Economist's View - 4 new articles

Greg Mankiw: How to Avoid a Recession

Greg Mankiw says the Fed doesn't need any help from fiscal policy in fighting a possible recession, not yet anyway:

How to Avoid Recession? Let the Fed Work, by N. Gregory Mankiw, Economic View, NY Times: The economy is teetering on the edge. Many economists, as well as online betting sites, put the risk of recession next year at about 50 percent. Once we get the final numbers, we might even learn that a recession has already begun.

The question on the minds of many in Congress and in the White House is this: What they should be doing now to keep the economy on track? The right answer: absolutely nothing.

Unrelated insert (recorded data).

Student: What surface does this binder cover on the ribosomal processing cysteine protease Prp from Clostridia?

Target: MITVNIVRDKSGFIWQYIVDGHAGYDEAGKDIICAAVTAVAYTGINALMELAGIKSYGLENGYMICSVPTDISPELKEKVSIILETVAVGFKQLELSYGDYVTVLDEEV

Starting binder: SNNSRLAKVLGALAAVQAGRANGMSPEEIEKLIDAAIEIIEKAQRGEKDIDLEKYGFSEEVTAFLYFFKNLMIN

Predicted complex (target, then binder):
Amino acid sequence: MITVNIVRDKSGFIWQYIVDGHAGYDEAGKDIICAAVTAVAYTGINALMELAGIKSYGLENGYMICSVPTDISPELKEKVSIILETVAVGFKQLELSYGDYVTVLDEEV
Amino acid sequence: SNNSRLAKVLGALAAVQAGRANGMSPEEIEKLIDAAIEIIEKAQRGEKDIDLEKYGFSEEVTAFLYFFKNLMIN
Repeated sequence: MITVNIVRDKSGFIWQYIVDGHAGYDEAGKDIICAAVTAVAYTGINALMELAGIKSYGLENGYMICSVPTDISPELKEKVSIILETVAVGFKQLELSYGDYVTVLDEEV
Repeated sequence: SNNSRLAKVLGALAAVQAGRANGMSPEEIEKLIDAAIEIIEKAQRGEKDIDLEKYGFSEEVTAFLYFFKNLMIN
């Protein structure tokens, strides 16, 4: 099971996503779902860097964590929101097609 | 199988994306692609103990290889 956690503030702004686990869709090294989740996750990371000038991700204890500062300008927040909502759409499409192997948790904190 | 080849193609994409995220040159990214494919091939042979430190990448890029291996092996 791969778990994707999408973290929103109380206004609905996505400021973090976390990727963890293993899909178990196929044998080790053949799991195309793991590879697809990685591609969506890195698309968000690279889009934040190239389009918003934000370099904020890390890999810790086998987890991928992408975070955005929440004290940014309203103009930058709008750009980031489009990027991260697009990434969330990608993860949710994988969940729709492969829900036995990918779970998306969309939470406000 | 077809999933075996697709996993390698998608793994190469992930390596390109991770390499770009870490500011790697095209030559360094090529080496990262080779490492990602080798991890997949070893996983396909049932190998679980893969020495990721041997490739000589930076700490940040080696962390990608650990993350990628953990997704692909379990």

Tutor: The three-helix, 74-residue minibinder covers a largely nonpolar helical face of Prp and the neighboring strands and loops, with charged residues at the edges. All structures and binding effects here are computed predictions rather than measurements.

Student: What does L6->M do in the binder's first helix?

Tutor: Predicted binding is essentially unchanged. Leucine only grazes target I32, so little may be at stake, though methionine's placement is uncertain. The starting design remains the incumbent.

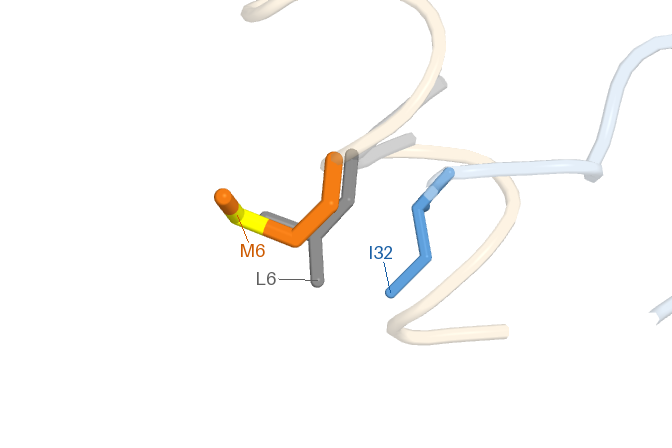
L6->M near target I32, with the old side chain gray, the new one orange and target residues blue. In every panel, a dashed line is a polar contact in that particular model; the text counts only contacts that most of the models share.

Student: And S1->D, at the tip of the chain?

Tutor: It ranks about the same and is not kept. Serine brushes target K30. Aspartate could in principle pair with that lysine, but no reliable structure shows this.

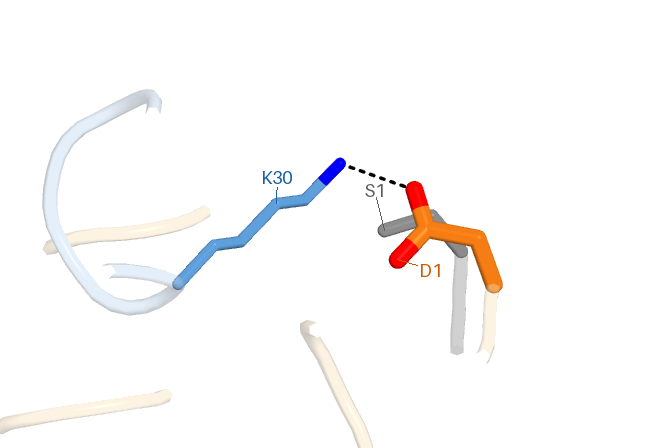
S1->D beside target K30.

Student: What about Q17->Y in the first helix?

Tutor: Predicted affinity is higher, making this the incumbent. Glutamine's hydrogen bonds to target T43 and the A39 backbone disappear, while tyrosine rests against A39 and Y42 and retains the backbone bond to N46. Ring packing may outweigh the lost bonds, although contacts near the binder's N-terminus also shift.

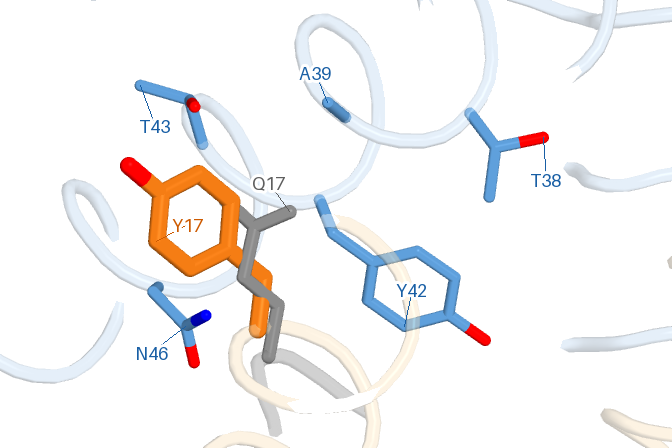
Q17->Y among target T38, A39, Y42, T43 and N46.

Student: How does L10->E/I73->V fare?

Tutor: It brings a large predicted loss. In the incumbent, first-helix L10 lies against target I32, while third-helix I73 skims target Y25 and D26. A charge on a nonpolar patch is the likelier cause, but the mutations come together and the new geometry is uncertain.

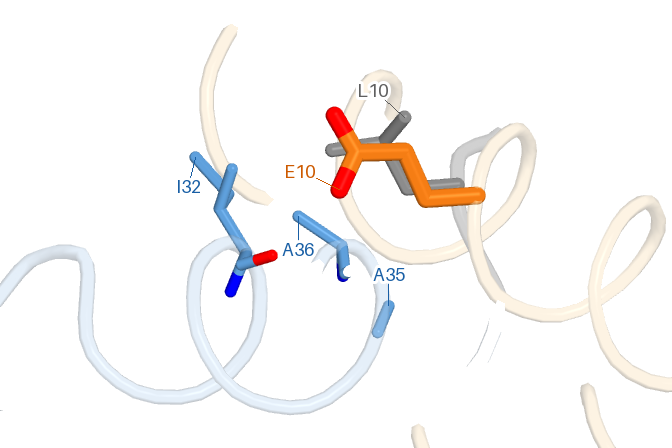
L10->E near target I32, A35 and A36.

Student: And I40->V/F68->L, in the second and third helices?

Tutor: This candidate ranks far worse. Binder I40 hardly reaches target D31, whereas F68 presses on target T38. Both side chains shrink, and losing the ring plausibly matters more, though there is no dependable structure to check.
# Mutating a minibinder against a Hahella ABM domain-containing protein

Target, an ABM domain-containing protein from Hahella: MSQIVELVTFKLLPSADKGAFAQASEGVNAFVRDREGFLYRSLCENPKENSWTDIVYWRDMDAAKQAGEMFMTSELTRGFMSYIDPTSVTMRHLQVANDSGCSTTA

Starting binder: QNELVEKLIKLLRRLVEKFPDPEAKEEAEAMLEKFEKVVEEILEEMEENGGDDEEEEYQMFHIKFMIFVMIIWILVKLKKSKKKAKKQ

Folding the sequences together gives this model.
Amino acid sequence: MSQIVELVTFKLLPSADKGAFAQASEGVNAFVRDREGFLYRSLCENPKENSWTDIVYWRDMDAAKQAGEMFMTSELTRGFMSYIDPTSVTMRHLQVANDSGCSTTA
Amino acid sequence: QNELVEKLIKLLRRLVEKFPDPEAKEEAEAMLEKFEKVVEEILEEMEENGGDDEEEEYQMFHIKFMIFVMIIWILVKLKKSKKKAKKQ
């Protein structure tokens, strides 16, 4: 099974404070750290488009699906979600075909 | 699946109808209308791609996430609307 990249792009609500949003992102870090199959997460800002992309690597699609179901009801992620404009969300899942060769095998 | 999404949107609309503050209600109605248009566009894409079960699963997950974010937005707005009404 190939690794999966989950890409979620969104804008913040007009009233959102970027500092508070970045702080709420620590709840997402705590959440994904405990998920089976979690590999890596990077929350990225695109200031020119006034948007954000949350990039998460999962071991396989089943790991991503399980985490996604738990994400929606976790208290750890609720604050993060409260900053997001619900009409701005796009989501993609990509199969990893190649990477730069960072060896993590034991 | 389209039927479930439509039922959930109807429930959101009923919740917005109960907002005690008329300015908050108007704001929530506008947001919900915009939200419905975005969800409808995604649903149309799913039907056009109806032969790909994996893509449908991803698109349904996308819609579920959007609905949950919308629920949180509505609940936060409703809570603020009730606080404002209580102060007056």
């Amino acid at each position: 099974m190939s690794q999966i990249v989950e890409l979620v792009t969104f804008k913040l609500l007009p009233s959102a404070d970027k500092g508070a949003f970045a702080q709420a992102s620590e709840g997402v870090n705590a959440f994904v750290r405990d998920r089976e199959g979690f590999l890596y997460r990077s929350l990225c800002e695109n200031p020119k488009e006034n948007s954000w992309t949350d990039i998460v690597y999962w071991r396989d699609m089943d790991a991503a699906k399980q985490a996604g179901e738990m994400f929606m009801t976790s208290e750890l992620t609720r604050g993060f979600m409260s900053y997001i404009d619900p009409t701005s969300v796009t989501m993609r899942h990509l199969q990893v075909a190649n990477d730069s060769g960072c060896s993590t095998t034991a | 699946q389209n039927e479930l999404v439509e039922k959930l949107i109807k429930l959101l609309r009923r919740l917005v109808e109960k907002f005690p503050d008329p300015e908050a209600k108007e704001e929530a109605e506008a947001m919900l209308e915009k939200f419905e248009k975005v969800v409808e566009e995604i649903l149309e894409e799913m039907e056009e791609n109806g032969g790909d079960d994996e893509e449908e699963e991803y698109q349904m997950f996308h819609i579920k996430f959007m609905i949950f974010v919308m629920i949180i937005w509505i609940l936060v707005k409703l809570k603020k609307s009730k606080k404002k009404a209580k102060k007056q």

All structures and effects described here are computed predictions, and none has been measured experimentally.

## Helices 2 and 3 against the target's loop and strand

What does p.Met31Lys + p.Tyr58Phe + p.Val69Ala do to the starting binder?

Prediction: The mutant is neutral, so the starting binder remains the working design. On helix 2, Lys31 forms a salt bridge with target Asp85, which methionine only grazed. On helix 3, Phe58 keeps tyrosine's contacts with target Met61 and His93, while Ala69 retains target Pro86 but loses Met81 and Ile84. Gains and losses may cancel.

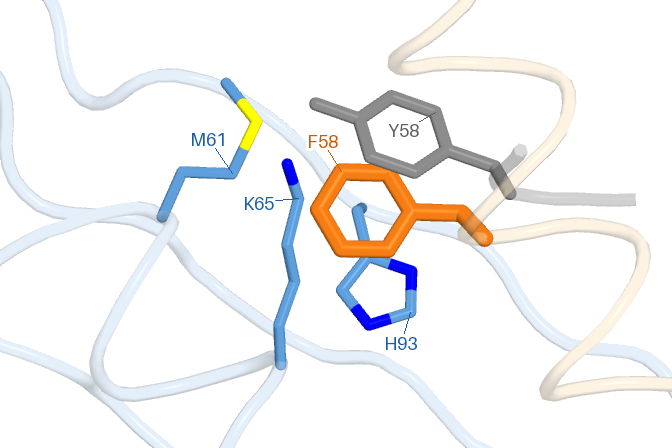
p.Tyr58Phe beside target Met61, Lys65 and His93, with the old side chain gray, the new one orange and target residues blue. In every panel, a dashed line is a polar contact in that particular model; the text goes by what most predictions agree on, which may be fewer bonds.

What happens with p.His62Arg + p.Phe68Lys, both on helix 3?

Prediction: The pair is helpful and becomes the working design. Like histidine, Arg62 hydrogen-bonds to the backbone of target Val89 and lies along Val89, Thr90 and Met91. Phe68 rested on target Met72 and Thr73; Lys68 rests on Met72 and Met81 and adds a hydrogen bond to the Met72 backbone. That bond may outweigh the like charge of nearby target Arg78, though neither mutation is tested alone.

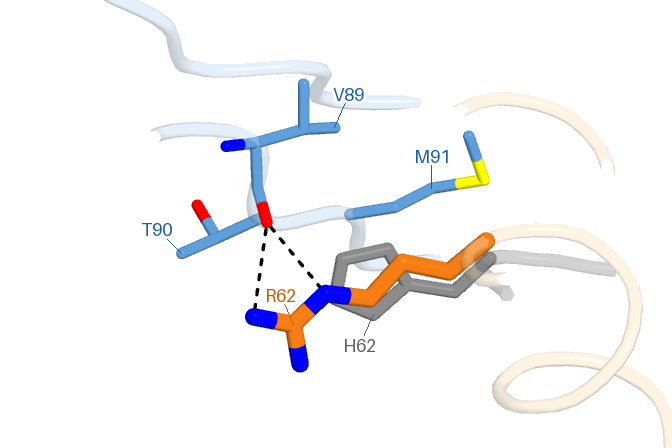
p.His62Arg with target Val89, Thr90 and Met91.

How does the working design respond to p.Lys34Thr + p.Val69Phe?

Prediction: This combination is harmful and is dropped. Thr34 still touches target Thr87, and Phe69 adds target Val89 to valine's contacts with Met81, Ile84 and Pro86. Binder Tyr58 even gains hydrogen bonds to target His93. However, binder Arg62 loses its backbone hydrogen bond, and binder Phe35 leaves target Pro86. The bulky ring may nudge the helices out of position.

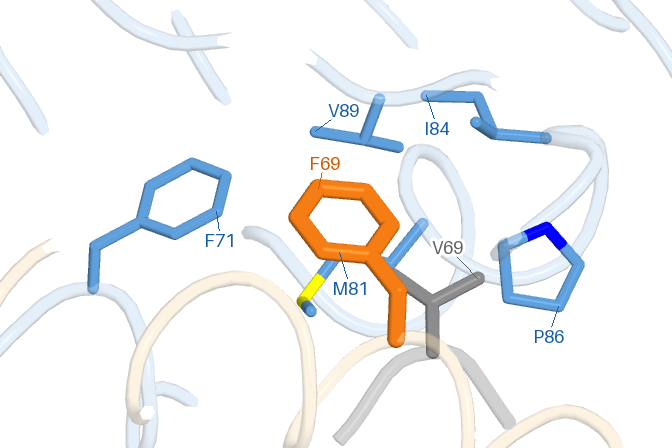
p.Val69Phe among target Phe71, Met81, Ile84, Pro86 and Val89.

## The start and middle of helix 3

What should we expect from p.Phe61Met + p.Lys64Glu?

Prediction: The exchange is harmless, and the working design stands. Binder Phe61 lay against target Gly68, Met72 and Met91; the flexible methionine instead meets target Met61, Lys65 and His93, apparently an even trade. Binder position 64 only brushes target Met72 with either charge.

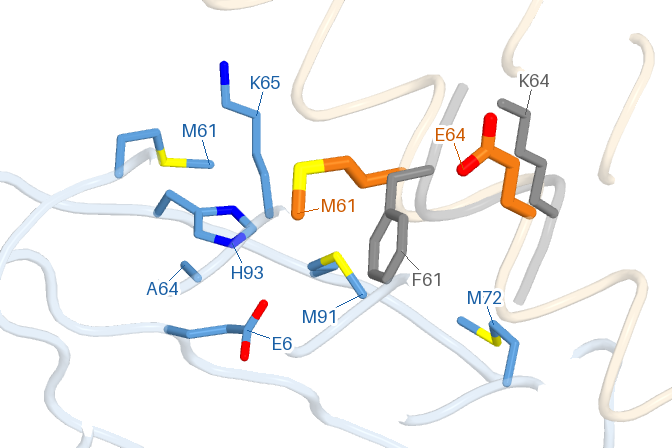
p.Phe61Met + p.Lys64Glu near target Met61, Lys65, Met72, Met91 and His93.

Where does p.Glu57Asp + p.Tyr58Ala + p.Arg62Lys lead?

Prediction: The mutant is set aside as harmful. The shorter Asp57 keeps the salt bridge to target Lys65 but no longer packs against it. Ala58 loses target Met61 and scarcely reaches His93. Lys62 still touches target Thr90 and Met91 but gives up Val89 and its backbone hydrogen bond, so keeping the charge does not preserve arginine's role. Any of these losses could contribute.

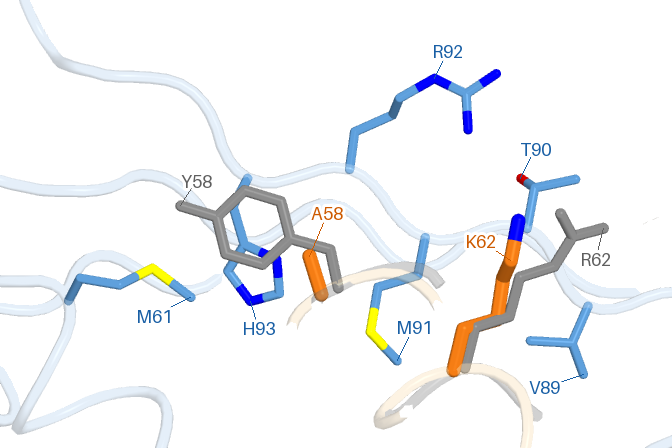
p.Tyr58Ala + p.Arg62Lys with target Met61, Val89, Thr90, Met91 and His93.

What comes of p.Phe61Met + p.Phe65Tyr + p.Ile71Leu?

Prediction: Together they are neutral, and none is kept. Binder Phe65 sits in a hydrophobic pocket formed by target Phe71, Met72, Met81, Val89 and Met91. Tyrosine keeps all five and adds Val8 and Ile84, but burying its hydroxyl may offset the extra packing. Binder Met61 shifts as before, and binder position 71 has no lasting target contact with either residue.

This advice isn't easy for politicians to follow. Because economic downturns mean fewer jobs and falling incomes, they are painful... Voters can confuse inaction with nonchalance and send incumbents packing. But..., voters should be wary of politicians eager to treat every economic ill. Sometimes, ... wait-and-see [is] the best we can do.

Congress made its most important contribution to taming the business cycle back in 1913, when it created the Federal Reserve System. Today, the Fed remains the first line of defense against recession.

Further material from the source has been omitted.